You would think, but you would be wrong, that Dwyer would be aware that the viability threshold is 21-22 weeks.

On the other hand, Dwyer acknowledged a fundamental truth about where the public stands:

While Americans are broadly supportive of abortion rights, they appear more sharply divided on the type of ban at issue in Mississippi. A Marquette University Law School poll this month found 37% favored upholding a 15-week ban, with 32% opposed.

Another law about which the Supreme Court just heard oral arguments–The Texas Heartbeat Law—also garnered strong support.

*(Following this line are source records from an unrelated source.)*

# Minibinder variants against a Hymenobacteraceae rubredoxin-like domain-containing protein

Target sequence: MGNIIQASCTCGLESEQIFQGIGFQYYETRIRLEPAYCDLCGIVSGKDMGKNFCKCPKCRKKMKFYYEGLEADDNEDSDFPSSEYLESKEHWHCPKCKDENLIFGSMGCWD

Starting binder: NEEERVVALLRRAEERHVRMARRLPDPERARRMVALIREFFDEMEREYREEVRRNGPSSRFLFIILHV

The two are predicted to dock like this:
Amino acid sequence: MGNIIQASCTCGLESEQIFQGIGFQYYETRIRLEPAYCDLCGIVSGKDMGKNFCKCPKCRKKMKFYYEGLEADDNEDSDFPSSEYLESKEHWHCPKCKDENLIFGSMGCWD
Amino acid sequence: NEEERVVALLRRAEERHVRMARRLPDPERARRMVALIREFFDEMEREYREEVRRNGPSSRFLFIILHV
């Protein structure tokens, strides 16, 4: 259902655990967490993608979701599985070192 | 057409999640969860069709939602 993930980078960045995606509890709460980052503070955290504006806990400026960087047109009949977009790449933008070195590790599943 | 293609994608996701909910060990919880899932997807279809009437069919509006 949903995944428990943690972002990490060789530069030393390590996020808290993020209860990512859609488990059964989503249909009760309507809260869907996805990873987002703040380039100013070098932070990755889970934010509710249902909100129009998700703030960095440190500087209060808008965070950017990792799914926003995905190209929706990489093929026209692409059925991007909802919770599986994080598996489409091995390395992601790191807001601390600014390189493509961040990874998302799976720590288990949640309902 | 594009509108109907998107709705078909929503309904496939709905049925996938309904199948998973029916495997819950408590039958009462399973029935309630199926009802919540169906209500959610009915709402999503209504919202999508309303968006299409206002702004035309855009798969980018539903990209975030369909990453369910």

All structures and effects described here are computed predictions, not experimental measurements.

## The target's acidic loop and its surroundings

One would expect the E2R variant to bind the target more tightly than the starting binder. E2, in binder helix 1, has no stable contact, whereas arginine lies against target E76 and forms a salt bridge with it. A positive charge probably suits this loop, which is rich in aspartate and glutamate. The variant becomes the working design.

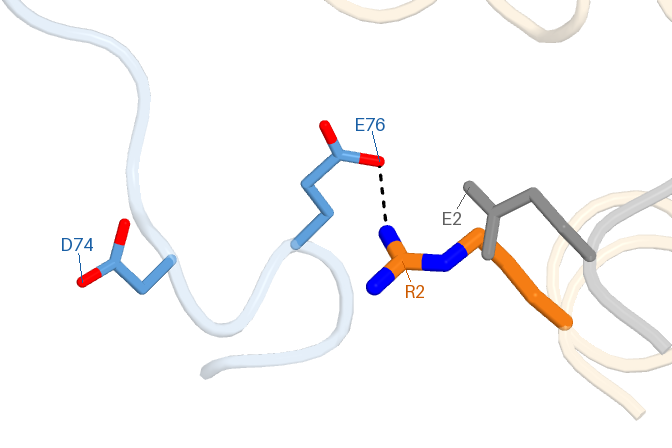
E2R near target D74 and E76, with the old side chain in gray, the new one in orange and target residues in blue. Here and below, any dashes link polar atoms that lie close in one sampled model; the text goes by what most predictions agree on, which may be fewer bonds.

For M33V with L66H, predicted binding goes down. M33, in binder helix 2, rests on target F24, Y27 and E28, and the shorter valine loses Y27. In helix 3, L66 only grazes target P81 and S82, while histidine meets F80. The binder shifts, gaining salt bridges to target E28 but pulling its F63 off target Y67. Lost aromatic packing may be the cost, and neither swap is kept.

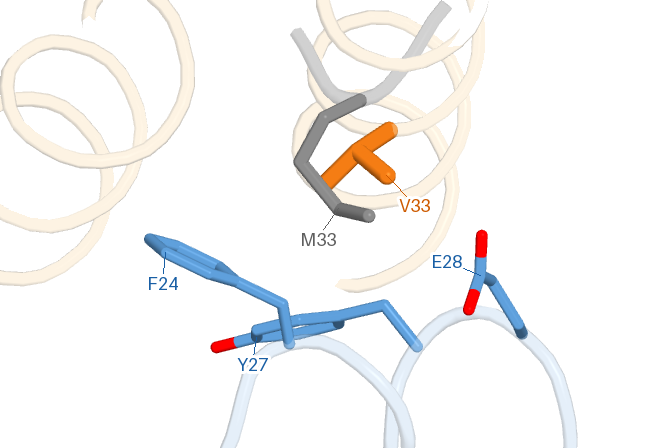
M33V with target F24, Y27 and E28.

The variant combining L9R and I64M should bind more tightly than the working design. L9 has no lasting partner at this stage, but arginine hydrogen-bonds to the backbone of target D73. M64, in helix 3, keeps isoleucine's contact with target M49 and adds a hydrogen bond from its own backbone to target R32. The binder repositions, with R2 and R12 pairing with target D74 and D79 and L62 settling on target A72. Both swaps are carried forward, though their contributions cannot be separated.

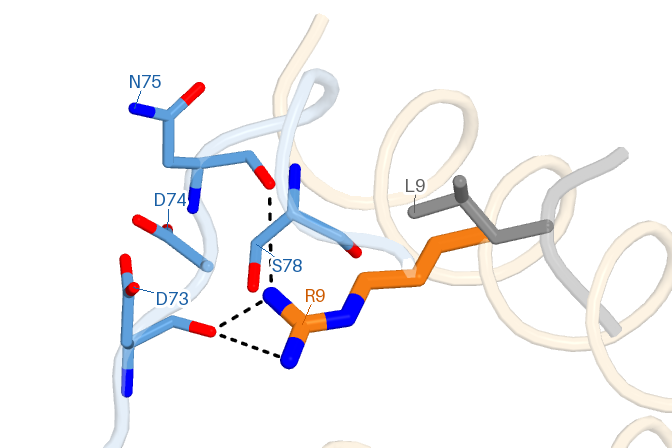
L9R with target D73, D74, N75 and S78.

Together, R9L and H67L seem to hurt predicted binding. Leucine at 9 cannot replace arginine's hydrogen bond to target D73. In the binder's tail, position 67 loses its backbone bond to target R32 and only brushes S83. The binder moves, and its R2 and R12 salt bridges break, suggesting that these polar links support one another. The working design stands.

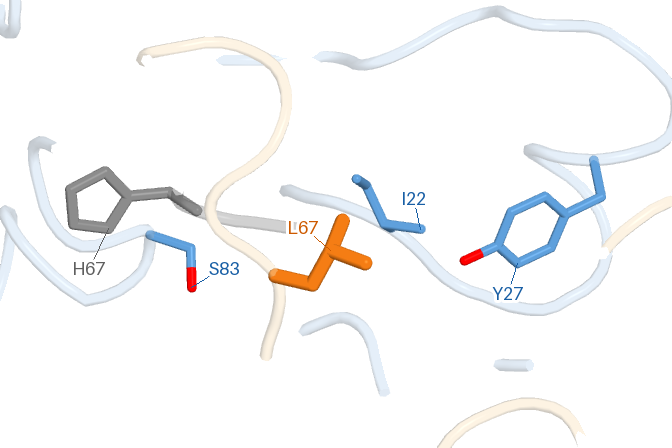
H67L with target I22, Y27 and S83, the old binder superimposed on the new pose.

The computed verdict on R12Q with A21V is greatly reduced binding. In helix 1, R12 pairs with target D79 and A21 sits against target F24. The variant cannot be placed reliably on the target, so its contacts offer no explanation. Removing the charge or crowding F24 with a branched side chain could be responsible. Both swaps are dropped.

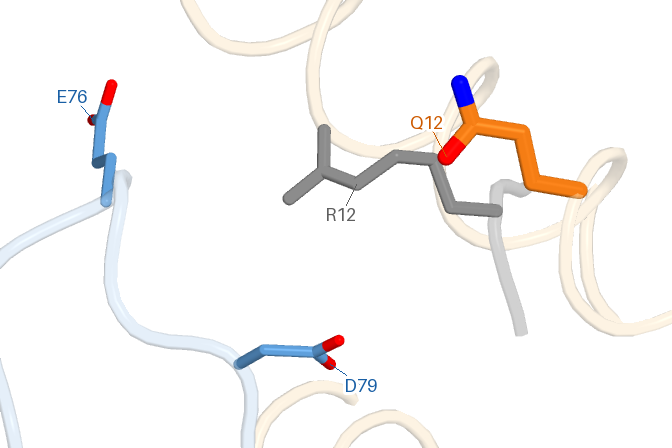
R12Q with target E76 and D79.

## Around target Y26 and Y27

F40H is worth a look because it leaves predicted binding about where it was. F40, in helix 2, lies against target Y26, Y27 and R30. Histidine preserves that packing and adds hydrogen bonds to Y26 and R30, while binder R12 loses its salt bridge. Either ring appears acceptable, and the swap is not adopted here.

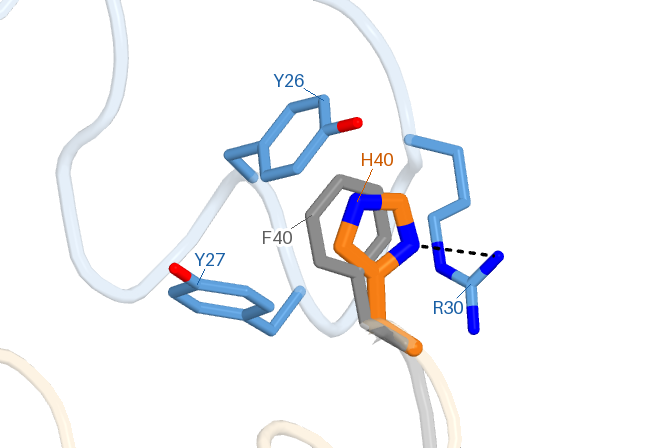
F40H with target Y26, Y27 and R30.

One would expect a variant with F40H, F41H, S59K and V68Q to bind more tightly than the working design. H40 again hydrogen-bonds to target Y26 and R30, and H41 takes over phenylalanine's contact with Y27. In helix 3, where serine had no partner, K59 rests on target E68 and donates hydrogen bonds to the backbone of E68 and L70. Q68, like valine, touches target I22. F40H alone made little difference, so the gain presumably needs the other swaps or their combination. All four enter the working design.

Contrary to the flood of negative media attention, Texas’ Heartbeat Law—S.B.8—found not only major support among women and men, Latino and white respondents, it also gathered strong support among Independents and nearly 4 in ten Democrats!

According to Jasper Scherer

Among the state’s three largest racial and ethnic groups, Latino Texans expressed the strongest approval for the abortion law, with 58 percent supporting it, compared to 55 and 47 percent of white and Black residents, respectively.

Otherwise, the law was supported by 59 percent of men, 52 percent of women, 74 percent of Republicans and 38 percent of Democrats. Mirroring the statewide total, 55 percent of independents said they approve of the law.

Back to the Mississippi law….

How did Justice Blackmun frame the question of viability in Roe v. Wade?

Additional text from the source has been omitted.